Keep every line in which "close" occurs and drop the rest of the data.
--
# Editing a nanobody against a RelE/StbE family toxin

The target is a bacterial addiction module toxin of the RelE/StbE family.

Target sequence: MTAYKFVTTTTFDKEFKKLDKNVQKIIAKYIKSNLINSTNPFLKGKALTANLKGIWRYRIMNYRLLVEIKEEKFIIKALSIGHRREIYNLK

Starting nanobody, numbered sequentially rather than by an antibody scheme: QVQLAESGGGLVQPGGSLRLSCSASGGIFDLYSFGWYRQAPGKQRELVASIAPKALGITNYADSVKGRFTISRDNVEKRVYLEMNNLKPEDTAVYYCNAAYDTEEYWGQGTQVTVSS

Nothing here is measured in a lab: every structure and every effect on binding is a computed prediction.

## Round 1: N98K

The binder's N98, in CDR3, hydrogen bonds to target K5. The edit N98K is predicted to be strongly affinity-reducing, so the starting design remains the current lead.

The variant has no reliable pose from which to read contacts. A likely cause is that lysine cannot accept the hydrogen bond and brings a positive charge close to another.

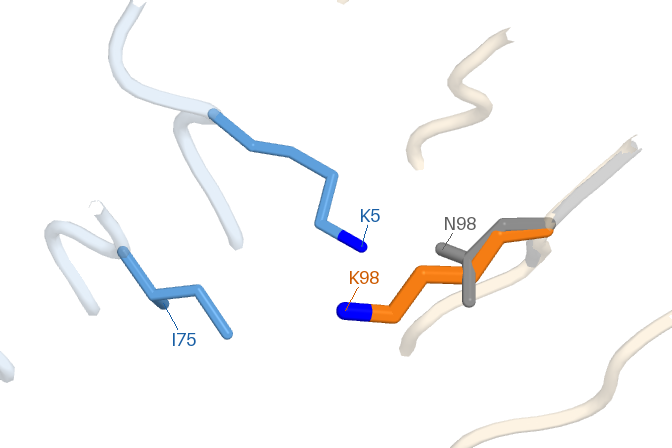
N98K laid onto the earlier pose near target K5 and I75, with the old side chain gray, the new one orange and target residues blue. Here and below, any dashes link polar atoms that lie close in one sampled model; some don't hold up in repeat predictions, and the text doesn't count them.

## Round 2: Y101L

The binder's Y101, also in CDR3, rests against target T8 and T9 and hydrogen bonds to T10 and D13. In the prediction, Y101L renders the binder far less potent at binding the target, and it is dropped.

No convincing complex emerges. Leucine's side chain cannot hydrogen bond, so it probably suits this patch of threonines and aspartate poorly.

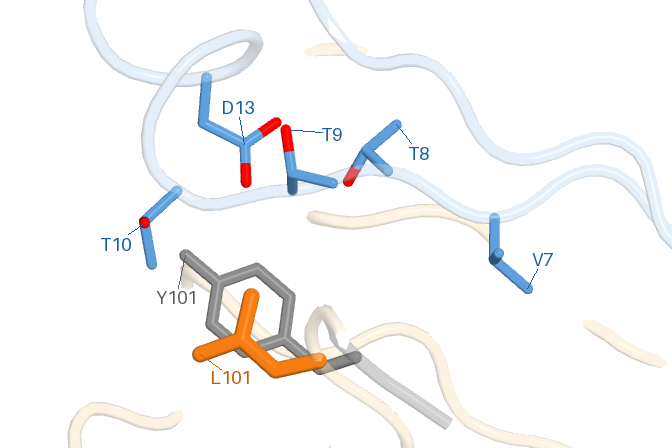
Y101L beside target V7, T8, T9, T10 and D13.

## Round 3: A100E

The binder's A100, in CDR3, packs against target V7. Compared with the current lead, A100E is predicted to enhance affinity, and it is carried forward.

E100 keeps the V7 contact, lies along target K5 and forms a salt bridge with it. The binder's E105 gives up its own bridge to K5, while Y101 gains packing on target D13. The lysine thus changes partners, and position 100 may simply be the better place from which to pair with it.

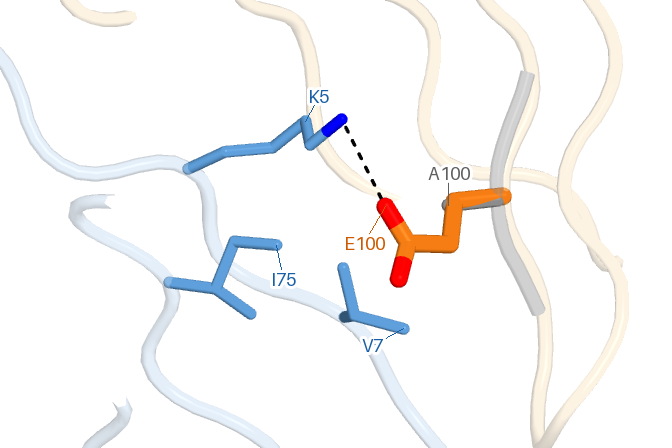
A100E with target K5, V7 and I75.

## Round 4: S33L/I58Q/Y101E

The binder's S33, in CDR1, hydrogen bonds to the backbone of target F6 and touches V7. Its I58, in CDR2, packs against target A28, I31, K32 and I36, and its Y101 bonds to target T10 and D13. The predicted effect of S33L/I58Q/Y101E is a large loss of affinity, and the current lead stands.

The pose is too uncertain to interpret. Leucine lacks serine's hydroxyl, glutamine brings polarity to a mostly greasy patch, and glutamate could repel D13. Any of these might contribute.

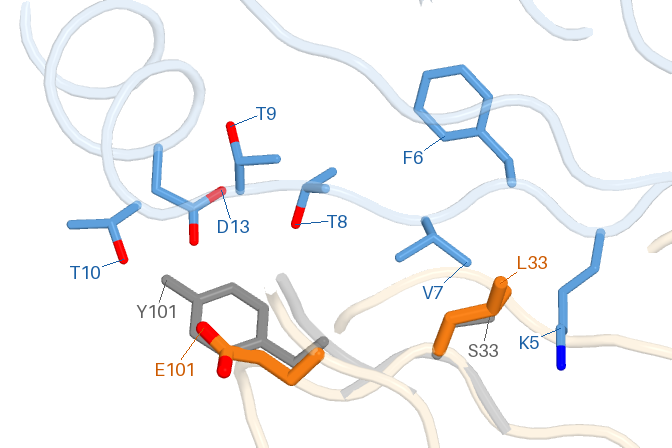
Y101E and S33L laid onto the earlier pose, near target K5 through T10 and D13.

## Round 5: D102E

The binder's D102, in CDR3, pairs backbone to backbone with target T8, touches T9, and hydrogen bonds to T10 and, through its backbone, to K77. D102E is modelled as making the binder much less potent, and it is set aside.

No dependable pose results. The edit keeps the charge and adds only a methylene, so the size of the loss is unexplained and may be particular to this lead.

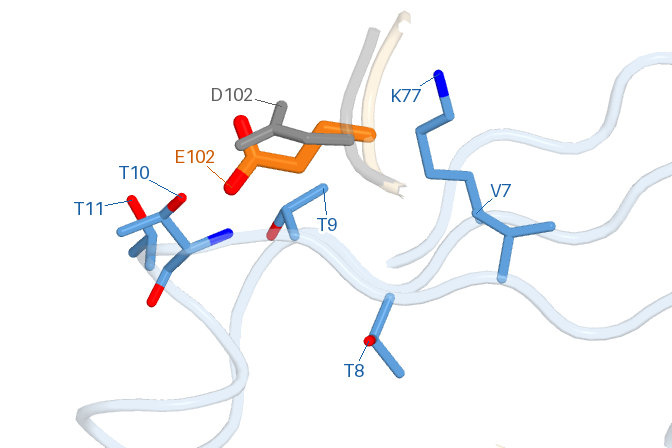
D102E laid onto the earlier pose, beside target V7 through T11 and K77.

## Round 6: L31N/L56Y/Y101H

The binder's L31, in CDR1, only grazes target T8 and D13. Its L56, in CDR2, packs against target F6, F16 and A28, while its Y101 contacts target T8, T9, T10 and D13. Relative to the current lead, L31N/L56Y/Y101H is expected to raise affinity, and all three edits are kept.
--
Worked solution ::
The variant has no reliable pose from which to read contacts. A likely cause is that lysine cannot accept the hydrogen bond and brings a positive charge close to another.
N98K laid onto the earlier pose near target K5 and I75, with the old side chain gray, the new one orange and target residues blue. Here and below, any dashes link polar atoms that lie close in one sampled model; some don't hold up in repeat predictions, and the text doesn't count them.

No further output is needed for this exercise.